TRATAMENTO FARMACOLÓGICO
Quanto ao tratamento farmacológico da anorexia em cães, historicamente, utilizaram-se vários fármacos, ainda que nenhum deles estivesse registado para essa indicação. Esses fármacos incluem: diazepam, ciproeptadina, glucocorticoides, maropitant, acetato de megestrol, esteroides anabolizantes, óleo de peixe, canabinoides, cobalamina, e propofol. Embora quase todos tenham sido reportados como tendo uma eficácia pontual, nenhum demonstrou ser realmente eficaz em grupos de doentes controlados.4
- Nos últimos anos, têm-se investigado os efeitos dos inibidores da grelina (IGs) no tratamento da anorexia em seres humanos, cães e gatos. Os IGs estimulam o apetite e a libertação da hormona do crescimento e do fator de crescimento insulínico tipo 1 (IGF-1). A capromorelina (3 mg/kg/24 horas) é um IG que foi registado nos EUA como estimulante de apetite em cães. Não existem dados disponíveis sobre a sua eficácia quando é utilizada durante mais de 4 dias, mas o aparentemente amplo perfil de segurança faz com que seja recomendada para utilização crónica.4 A capromorelina não é presentemente comercializada na Europa.

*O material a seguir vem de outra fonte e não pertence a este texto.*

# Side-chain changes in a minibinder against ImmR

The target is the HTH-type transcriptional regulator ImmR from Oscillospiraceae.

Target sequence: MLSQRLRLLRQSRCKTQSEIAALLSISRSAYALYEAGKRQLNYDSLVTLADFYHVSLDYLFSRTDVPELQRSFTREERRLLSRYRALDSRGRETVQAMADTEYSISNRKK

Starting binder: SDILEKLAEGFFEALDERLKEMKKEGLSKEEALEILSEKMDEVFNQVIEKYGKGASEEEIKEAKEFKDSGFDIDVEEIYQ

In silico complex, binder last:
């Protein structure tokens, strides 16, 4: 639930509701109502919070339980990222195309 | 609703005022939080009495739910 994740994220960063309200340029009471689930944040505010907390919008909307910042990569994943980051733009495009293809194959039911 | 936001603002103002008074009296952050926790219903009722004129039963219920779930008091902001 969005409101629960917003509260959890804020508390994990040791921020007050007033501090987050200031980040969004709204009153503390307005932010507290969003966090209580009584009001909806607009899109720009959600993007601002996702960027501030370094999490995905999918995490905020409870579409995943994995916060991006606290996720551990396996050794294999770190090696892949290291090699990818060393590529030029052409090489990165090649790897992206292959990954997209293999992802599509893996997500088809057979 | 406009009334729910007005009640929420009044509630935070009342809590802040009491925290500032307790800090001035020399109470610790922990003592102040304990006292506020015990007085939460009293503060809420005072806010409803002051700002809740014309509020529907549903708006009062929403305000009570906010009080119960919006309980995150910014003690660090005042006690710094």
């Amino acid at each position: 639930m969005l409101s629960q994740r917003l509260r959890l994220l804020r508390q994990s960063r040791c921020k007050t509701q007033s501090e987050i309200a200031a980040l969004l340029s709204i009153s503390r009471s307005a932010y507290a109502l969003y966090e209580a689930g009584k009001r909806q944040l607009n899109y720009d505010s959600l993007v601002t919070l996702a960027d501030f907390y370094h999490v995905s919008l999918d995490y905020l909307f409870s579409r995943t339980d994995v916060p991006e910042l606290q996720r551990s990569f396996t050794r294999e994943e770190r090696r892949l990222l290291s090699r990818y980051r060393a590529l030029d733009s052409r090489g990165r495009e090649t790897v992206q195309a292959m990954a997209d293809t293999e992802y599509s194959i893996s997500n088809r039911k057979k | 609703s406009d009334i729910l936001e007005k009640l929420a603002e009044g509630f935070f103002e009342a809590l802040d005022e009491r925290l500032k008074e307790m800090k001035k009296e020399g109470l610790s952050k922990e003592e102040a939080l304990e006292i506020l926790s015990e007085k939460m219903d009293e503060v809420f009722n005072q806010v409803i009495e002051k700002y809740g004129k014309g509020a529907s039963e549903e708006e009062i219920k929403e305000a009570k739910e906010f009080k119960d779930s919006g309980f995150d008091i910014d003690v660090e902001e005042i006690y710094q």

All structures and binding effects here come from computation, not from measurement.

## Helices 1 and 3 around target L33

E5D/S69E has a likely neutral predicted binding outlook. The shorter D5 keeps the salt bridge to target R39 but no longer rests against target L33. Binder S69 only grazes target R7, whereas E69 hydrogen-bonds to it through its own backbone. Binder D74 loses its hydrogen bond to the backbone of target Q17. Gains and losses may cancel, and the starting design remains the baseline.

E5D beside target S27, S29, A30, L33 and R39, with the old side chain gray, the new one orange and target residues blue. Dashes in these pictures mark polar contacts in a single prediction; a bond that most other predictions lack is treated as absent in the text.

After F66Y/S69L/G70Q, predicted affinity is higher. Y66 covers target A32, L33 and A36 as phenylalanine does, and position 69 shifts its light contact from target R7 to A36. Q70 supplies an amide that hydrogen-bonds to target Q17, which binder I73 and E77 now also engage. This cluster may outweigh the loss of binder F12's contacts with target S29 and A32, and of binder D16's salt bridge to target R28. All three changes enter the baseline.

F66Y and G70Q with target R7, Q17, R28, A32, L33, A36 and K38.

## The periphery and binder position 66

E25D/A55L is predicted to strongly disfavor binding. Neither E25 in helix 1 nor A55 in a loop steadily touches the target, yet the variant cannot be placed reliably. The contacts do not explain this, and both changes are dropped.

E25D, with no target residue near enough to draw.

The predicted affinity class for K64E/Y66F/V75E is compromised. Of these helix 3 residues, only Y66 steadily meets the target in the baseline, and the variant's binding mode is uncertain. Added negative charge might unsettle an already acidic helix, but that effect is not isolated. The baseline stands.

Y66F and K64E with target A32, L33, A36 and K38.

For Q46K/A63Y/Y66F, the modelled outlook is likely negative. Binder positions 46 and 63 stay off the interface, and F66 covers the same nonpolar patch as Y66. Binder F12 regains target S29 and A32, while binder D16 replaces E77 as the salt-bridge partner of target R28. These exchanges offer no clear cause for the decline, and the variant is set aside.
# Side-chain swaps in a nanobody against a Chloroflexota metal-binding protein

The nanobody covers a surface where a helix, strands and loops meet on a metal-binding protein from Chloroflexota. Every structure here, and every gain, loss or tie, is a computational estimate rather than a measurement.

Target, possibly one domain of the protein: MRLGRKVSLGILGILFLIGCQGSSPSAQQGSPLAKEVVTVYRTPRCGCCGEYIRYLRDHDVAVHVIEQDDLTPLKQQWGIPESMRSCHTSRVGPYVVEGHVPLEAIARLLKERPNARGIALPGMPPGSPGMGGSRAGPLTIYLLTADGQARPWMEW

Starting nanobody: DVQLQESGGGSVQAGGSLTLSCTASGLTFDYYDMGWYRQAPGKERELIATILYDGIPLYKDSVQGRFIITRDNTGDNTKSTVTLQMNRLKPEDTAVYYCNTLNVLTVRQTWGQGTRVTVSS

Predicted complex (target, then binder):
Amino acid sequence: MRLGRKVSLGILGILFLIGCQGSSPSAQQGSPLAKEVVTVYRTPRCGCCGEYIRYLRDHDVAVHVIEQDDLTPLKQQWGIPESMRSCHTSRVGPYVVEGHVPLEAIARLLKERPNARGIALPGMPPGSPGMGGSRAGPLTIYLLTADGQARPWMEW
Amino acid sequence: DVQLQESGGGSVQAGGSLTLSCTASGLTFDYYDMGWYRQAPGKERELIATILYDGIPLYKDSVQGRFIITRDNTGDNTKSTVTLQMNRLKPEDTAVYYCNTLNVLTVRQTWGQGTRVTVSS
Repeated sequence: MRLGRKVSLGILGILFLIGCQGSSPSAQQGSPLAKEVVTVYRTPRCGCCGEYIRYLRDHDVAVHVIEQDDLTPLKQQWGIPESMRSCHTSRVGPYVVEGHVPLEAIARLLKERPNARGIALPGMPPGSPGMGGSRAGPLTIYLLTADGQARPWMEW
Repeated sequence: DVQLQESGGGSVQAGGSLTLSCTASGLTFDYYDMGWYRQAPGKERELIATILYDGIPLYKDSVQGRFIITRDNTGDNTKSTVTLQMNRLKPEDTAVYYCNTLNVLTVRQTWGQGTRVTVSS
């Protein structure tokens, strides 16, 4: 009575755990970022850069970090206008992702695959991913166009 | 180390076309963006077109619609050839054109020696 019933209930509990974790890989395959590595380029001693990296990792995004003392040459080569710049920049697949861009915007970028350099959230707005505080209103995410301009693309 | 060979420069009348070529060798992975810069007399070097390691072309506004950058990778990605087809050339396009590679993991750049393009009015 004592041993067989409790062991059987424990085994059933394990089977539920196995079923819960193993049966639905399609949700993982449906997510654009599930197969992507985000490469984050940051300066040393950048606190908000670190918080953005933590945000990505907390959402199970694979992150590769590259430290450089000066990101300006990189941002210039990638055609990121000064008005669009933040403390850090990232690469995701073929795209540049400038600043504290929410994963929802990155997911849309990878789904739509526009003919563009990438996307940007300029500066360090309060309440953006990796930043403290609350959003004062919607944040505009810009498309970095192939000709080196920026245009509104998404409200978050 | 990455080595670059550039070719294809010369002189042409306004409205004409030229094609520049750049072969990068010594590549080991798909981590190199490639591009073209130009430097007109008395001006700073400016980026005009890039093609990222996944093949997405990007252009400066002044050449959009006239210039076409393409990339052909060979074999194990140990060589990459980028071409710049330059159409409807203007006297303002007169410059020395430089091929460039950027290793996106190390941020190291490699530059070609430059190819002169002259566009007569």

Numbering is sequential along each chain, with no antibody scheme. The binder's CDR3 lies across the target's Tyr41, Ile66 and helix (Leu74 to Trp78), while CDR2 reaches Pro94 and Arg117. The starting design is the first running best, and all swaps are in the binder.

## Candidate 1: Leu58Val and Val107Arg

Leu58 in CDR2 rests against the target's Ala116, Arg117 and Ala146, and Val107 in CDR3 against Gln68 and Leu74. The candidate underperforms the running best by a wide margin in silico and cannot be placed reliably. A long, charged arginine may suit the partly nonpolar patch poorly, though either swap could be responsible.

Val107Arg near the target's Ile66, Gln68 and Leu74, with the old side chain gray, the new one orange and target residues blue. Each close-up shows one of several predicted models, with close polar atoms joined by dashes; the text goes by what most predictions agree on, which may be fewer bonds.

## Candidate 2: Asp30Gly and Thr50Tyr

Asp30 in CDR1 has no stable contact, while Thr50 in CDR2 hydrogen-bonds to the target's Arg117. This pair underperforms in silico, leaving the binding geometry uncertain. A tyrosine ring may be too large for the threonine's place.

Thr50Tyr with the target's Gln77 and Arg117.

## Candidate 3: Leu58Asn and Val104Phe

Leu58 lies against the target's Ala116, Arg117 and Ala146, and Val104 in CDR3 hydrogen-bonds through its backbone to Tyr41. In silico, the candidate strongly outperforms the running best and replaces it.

- A mirtazapina é atualmente o fármaco mais usado no tratamento da anorexia em gatos. Trata-se de um antidepressivo tetracíclico com atividade anti-histamínica, noradrenérgica e serotoninérgica que foi demonstrado ser eficaz como estimulante de apetite nessa espécie. Infelizmente, a sua eficácia parece ser menor em cães. As escassas evidências disponíveis sugerem que é metabolizada mais rapidamente em cães do que em gatos, pelo que alguns autores recomendam que seja administrada a cada 12 horas. As doses não estão bem estabelecidas. Contudo, foram recomendados 3,75-30 mg em função do tamanho do doente.3,4 Não existe presentemente qualquer apresentação comercializada para ser usada em cães na Espanha.
Conclusões
A anorexia em cães pode complicar a evolução de várias doenças. Além disso, tem um impacto muito negativo na perceção que os tutores têm da saúde do seu animal de estimação. Não dispondo de qualquer tratamento farmacológico claramente eficaz, os esforços do profissional de saúde devem ser direcionados para o aumento da palatabilidade da dieta e, se isso não funcionar, deve recorrer-se à alimentação assistida.